Всего за четыре года у меня было больше тридцати человек.
— Были такие, что особенно запомнились?
— Был случай: двое цыган, дядя и племянник, воровали что-то, а тут милиционеры. И они милиционеров убили. Очень жестоко.
Дядя рецидивист, пять судимостей. Очень здоровый — шеи просто не было! На руки наручники было невозможно надеть: такие толстые запястья.
Когда мы его привели, то вчетвером навалились. Он упал, головой ударился о бетонный пол. Ему всадили семь пуль. Голова у него развалилась, мозг во все стороны. Я, помню, еще подумал, что халат нужно было надеть. А он все еще дышал.
Потом меня осенило! Подошел, два выстрела ему под лопатки дал, в легкие. Он сразу умер.
Потом привели племянника. Он всю дорогу говорил: «Не надо! Это не я! Это дядя!» А как увидел труп, тут же упал, замолчал…
— Вам бывало жалко приговоренных?
— В советские времена к высшей мере часто приговаривали за хищения в особо крупных размерах. Вот этих людей было жалко.
А вообще, в «Аргументах и фактах» была статья о смертной казни. Там говорилось, что палачи с ума сходят, что к ним по ночам души расстрелянных приходят. Все это вранье!
Я этих подонков даже за людей не считал! Сперва я думал записывать данные всех, кому был приведен приговор. А потом решил, что они не достойны.
Вот один: изнасиловал и убил свою дочь. Или другой: работал учителем, совратил ученицу, потом, когда она потребовала на ней жениться, убил ее и труп бросил в озеро. Образованный был. В камеру томик Ленина умудрился пронести!
— В кино перед приведением приговора осужденному дают возможность встретиться со священником… исповедаться.
— Да вы что! В те годы и на свободе-то люди боялись в церковь ходить!
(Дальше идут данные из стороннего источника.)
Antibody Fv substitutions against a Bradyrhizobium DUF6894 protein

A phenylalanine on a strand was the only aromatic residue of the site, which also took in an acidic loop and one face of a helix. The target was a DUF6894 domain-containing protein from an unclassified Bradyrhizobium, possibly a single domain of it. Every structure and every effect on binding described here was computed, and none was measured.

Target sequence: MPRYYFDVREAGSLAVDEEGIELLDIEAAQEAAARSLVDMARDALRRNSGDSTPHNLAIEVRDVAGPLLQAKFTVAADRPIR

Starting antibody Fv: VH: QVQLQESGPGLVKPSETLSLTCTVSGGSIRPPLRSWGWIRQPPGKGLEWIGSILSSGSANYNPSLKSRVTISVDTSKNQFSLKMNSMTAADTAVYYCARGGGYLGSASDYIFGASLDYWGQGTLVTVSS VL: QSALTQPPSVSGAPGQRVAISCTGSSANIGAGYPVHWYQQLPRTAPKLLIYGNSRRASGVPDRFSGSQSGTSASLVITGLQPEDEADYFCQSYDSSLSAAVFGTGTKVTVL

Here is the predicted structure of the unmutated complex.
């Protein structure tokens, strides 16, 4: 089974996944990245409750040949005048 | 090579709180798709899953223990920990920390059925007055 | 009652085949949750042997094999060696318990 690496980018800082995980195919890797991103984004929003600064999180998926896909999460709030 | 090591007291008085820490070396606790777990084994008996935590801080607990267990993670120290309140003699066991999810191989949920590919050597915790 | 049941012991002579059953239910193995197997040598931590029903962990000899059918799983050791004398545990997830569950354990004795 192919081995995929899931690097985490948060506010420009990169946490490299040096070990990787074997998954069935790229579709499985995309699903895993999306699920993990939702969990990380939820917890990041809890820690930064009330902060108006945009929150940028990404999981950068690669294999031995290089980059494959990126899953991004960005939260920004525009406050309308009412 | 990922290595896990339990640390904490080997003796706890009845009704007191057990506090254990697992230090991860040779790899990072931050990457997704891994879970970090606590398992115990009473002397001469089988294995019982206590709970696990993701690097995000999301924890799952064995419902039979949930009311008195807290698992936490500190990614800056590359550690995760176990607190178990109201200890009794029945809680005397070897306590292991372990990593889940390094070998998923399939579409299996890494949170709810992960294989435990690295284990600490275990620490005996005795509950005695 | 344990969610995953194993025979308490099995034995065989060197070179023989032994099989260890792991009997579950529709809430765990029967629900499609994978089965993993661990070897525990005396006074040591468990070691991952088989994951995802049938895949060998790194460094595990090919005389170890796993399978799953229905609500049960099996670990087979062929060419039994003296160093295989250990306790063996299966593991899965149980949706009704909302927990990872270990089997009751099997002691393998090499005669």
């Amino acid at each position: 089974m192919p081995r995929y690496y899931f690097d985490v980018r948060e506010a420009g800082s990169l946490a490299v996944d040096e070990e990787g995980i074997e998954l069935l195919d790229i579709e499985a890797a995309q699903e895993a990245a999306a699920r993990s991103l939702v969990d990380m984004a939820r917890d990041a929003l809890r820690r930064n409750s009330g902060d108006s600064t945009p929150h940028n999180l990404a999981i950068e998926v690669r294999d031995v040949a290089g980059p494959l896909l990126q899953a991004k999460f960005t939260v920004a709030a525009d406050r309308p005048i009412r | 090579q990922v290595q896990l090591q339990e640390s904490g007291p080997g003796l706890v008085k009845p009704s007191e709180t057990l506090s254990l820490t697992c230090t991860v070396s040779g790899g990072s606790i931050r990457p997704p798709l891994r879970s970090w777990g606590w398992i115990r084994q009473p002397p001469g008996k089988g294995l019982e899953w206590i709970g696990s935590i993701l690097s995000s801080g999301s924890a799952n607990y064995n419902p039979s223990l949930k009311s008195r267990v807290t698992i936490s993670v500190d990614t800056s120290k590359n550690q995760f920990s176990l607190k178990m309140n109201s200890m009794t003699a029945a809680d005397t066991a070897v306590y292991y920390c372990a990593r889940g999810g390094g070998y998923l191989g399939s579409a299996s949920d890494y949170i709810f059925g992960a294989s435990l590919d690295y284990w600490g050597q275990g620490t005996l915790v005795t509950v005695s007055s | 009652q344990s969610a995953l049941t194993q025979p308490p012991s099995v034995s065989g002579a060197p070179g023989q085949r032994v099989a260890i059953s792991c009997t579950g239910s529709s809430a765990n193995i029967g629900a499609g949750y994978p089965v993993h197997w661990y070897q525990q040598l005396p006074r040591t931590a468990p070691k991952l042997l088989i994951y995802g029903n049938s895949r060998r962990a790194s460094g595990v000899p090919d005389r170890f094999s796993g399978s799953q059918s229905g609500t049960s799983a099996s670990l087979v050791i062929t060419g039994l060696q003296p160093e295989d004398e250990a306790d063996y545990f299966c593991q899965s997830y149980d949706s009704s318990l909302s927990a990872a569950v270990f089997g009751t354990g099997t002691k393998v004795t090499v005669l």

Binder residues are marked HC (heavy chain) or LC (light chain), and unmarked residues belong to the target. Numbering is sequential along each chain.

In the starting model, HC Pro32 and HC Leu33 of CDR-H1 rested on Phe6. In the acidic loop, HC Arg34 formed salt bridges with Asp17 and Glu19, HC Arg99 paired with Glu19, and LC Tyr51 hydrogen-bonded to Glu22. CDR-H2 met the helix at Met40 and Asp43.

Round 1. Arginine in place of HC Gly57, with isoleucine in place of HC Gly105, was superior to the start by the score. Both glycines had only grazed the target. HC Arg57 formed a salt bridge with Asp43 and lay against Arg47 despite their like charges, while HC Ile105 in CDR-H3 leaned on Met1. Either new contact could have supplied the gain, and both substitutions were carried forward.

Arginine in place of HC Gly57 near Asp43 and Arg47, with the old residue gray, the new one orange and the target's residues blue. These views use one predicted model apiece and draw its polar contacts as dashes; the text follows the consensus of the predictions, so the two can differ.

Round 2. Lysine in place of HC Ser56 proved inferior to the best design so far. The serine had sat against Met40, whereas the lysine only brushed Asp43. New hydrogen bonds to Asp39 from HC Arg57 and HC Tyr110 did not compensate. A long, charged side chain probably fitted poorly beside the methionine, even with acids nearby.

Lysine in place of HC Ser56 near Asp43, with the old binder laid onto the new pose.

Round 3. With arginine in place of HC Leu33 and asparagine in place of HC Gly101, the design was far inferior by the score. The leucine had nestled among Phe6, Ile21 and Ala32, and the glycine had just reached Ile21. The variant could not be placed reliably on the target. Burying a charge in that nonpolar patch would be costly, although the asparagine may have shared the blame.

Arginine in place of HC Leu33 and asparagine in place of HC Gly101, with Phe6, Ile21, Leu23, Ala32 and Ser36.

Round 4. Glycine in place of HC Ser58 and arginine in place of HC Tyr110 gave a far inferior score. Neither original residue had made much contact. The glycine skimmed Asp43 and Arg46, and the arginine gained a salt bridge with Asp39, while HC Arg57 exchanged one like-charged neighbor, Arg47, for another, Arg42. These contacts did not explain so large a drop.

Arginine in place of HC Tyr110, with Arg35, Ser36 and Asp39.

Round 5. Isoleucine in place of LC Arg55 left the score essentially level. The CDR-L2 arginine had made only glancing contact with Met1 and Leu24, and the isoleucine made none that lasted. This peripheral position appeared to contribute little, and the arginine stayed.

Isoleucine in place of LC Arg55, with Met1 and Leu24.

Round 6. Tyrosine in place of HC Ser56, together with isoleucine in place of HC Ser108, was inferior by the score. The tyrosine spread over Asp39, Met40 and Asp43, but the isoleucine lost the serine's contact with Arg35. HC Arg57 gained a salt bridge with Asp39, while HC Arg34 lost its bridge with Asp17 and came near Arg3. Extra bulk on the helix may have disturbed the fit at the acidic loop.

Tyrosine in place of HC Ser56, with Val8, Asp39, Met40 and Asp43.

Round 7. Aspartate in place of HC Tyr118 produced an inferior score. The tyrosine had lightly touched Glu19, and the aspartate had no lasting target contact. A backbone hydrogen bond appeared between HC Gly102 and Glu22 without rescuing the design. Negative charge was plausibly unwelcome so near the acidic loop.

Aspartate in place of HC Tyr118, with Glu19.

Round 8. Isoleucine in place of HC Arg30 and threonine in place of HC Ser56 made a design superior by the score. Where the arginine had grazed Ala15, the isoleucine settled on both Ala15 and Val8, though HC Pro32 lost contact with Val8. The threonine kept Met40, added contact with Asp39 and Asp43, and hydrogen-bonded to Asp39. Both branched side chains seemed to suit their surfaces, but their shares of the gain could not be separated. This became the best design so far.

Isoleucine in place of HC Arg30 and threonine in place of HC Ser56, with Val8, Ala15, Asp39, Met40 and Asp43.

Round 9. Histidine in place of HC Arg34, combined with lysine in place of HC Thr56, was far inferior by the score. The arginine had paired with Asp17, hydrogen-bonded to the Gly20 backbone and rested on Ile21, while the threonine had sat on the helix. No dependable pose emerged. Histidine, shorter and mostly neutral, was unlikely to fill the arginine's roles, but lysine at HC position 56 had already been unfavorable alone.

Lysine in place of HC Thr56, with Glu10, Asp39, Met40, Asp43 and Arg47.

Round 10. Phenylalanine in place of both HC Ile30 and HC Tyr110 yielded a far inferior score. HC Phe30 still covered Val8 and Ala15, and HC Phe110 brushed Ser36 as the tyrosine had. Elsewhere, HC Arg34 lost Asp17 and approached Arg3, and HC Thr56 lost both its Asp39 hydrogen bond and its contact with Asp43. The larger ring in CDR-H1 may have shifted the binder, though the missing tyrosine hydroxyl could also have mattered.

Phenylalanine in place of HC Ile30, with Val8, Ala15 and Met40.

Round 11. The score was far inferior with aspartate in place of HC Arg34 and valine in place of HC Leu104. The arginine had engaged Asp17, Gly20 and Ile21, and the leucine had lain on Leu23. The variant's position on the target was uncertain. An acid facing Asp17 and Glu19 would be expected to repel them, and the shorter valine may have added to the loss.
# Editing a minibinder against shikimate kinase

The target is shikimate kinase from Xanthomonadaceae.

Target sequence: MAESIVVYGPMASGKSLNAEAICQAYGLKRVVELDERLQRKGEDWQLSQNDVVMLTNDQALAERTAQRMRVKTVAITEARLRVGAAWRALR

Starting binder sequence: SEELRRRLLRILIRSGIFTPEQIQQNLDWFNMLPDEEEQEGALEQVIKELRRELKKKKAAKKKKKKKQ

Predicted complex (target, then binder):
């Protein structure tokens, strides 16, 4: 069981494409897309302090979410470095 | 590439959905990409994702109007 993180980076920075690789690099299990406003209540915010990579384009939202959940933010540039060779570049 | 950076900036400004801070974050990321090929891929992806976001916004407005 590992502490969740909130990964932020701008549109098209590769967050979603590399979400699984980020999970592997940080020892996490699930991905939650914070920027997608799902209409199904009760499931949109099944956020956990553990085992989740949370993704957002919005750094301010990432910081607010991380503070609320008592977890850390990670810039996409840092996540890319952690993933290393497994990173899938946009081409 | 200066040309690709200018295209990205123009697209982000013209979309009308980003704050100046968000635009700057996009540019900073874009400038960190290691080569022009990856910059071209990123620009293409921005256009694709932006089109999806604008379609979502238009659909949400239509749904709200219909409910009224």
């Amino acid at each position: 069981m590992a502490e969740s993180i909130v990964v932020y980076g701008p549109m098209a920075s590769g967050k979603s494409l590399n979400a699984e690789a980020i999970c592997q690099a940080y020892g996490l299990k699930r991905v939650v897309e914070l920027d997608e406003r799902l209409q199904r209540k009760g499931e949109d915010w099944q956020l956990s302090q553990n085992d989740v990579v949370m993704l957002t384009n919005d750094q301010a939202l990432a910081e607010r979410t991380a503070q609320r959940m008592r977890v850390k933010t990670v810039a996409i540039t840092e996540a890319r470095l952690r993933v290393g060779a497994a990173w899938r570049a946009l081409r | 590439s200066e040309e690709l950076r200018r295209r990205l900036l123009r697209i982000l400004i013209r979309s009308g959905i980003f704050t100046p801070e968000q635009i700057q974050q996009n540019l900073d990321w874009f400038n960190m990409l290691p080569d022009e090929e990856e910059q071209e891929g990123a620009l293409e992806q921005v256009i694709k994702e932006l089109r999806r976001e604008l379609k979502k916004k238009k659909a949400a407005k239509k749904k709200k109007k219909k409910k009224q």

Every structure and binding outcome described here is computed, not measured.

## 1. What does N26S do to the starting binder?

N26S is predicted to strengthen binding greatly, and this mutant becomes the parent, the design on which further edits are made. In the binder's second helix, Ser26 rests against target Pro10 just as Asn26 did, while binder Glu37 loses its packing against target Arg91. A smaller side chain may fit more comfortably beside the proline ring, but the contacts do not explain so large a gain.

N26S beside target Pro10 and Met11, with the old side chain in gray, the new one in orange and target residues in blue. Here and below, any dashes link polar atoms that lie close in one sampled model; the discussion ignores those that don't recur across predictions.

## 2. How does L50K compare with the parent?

— А «последнее желание» исполнялось?
— Одним из первых расстрелянных у меня был молодой парень… по-моему, из Саратова. Он убил своего родственника. А потом пальцы трупа запихал в розетку: как будто несчастный случай.
Когда ему сказали, что ходатайство отклонено, я спросил: «Твое желание?» Он попросил сигарету. Я дал. То есть желание спрашивают, но кто ж его станет выполнять? Если хочет покурить, то да. А если он женщину в камеру закажет?
— Отличаются ли условия содержания смертников от того, как содержат других заключенных?
— Да, у них все немного иначе. Передачи им не положены. Общение с внешним миром сведено к минимуму. Раз в сутки их выводят в туалет. И все.
С момента вынесения приговора до его исполнения могло пройти несколько месяцев. Или год.
За это время люди менялись до неузнаваемости. Вначале они на что-то надеялись. Потом… день за днем… они каждый шаг в коридоре слышали…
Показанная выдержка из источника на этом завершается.